With that in mind, I am sharing a few of my favorite passages.
On Personal Conduct:
"Repeated
or excessive tardiness, packing up before
the end of class, answering a cell phone, allowing a cell phone to ring,
leaving your cell phone on the desk or in view, sleeping, texting, reading and
surfing the internet during class are disrespectful and disruptive. I will order repeated or egregious violators
(recidivists) to leave the classroom. If
you cannot survive 80 minutes without viewing, fondling, or otherwise
manipulating your cellular mobile telephone then you should take another class
and reconsider whether you are ready for college. It isn’t a lover; it is a device, so let’s
have some perspective. Save those
caresses for someone that cares for you and whose affections aren’t purchased
on a monthly basis. The only exception I
have ever allowed regarding phone use in class was for a student whose spouse
was serving on a forward base in Afghanistan and therefore could not
call on a predictable schedule. I doubt
very much if your call or text message meets that threshold of need."
I enjoy comparing their cell phones to prostitutes.
Another from the same section:
"When
communicating with me via email you must include a descriptive
subject line and indicate the course number: e.g. “BUS 226, question concerning
the lab assignment of 12 February.” I
prefer the salutation “Dr.” (which I have earned from many years of effort),
not “hey,” (which is available to anyone with a pulse regardless of their
sentience). Emails must conform to the
patterns of General Written English, and avoid the mangled and idiotic syntax common
to text messages. Do not expect us to
decipher your digital shorthand, as I can be deliberately, persistently, and
un-apologetically obtuse when I desire to be so.
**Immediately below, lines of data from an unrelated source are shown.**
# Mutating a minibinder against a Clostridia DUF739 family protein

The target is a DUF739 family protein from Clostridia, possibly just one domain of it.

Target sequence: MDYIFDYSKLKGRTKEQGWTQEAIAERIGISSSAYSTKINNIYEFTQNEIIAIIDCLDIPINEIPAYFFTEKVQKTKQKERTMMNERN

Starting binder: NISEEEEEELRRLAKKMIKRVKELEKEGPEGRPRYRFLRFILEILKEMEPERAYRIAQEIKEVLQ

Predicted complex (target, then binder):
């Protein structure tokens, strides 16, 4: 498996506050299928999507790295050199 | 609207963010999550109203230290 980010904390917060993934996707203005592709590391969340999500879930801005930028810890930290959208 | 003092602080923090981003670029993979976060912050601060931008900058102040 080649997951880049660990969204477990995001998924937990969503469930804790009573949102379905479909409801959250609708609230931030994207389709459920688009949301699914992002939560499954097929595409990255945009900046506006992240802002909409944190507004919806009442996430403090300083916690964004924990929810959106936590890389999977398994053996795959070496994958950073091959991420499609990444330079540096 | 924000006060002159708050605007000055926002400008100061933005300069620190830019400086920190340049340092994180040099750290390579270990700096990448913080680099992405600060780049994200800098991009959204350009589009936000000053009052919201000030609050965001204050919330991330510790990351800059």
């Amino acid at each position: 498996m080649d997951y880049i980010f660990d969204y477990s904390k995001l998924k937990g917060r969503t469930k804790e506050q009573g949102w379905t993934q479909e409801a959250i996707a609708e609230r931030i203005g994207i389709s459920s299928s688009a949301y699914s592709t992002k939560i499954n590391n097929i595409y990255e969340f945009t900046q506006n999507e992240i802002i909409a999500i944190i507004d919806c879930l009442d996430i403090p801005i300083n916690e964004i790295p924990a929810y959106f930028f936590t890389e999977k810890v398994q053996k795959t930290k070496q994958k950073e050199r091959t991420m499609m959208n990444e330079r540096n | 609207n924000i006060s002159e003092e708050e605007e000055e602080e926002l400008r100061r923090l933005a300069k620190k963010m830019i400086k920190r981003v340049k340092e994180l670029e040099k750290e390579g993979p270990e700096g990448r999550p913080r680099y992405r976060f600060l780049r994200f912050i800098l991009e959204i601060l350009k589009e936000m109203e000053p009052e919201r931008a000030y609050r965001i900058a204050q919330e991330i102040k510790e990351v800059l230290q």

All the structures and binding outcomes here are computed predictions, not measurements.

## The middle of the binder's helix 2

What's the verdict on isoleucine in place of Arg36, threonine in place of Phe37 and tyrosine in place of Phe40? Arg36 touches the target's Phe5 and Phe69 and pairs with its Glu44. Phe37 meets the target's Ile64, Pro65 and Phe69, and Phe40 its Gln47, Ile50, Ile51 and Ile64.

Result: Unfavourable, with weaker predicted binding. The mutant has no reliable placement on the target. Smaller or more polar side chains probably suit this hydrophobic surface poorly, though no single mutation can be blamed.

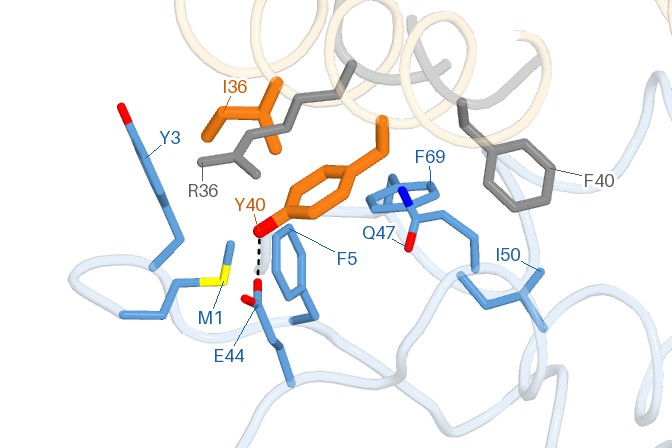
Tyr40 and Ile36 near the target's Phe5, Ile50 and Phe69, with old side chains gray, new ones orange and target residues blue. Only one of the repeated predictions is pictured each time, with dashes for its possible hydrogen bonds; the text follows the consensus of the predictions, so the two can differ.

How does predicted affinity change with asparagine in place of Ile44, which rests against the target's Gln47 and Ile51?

Since most email programs indicate when you have made an error in
spelling there is no excuse for sending a message containing such travesties in
plain view. This is simply good
practice, it should become second nature, so that the day doesn’t arrive when
you realize too late that you used the word “pubic” in an email to a potential
employer when you meant to write “public.”
That should get a laugh.
I would have packed up early every day. And probably failed.